### PROBLEM DETAILS:
From the line containing "target A141 and G142." down to the final entry below, restate each line word for word.

Extracted data entries
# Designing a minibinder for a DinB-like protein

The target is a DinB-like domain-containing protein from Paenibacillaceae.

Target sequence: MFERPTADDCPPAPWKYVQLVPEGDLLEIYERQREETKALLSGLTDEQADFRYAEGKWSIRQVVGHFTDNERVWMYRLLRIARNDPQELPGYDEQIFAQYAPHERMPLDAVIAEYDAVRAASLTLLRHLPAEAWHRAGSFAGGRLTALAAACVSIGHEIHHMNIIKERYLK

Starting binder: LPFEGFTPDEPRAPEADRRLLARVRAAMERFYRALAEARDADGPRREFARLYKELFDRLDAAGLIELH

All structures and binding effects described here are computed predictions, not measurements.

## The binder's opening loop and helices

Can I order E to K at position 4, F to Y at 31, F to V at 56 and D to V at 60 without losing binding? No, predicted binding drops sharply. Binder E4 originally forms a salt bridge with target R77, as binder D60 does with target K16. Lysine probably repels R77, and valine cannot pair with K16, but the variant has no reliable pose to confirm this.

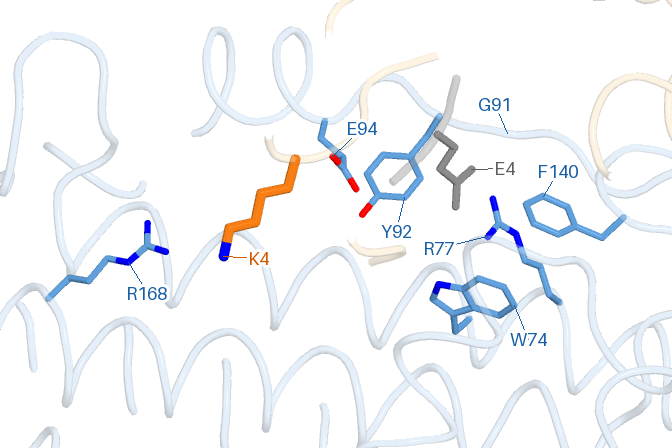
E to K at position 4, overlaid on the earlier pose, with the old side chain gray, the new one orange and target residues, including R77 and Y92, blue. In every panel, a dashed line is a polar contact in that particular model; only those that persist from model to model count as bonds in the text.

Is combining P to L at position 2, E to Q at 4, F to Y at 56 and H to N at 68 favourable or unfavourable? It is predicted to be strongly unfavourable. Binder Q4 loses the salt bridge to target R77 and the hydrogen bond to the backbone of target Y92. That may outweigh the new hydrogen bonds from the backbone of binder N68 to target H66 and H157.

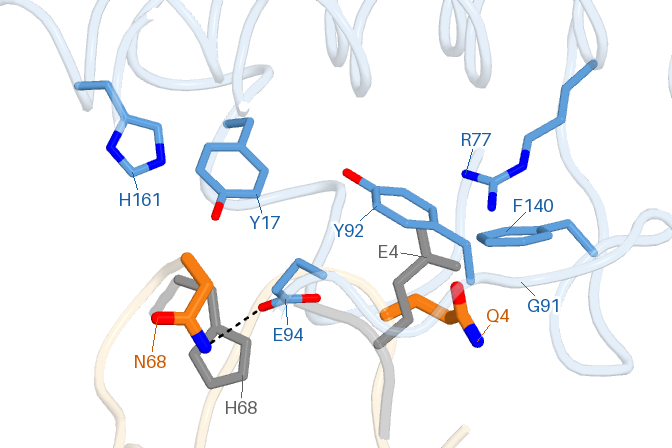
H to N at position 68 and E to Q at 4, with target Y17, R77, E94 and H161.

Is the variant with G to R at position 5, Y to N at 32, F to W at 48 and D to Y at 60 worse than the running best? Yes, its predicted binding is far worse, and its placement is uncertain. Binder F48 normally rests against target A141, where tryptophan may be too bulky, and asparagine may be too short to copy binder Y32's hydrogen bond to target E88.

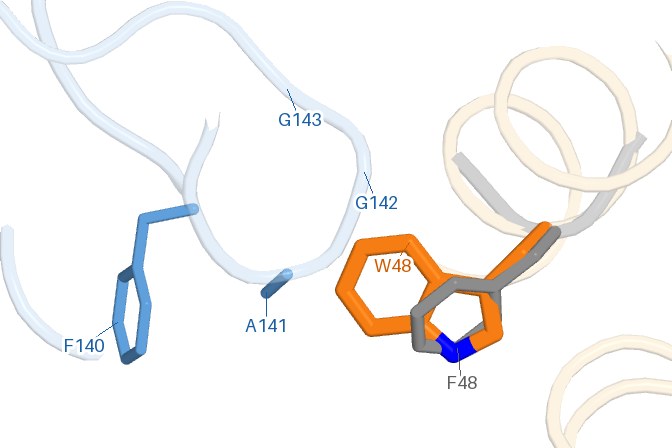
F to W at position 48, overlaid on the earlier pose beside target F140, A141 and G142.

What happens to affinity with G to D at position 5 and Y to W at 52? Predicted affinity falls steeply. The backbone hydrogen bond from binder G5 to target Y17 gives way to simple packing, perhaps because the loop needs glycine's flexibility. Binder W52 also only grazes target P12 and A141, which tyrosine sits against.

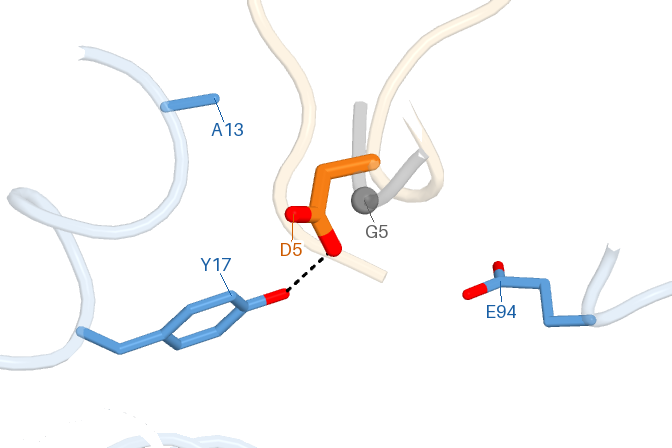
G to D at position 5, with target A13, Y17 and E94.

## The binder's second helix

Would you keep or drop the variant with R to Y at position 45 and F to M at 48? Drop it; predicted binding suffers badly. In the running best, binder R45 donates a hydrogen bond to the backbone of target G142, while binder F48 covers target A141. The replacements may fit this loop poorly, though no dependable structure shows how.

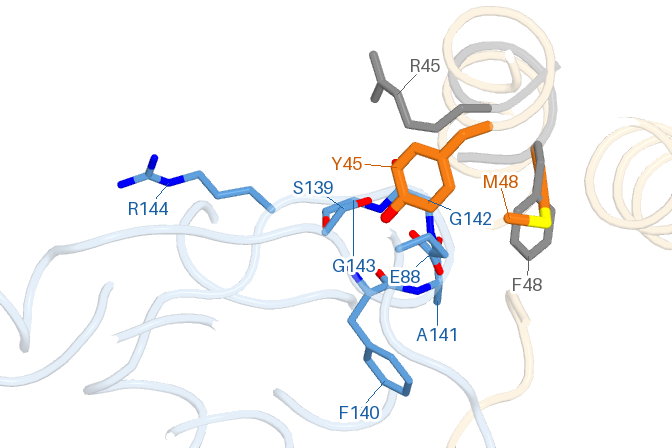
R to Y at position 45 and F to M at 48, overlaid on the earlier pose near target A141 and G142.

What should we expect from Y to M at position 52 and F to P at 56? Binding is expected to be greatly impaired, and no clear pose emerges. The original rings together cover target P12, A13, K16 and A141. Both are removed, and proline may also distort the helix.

### YOUR RESPONSE:
R to Y at position 45 and F to M at 48, overlaid on the earlier pose near target A141 and G142.

What should we expect from Y to M at position 52 and F to P at 56? Binding is expected to be greatly impaired, and no clear pose emerges. The original rings together cover target P12, A13, K16 and A141. Both are removed, and proline may also distort the helix.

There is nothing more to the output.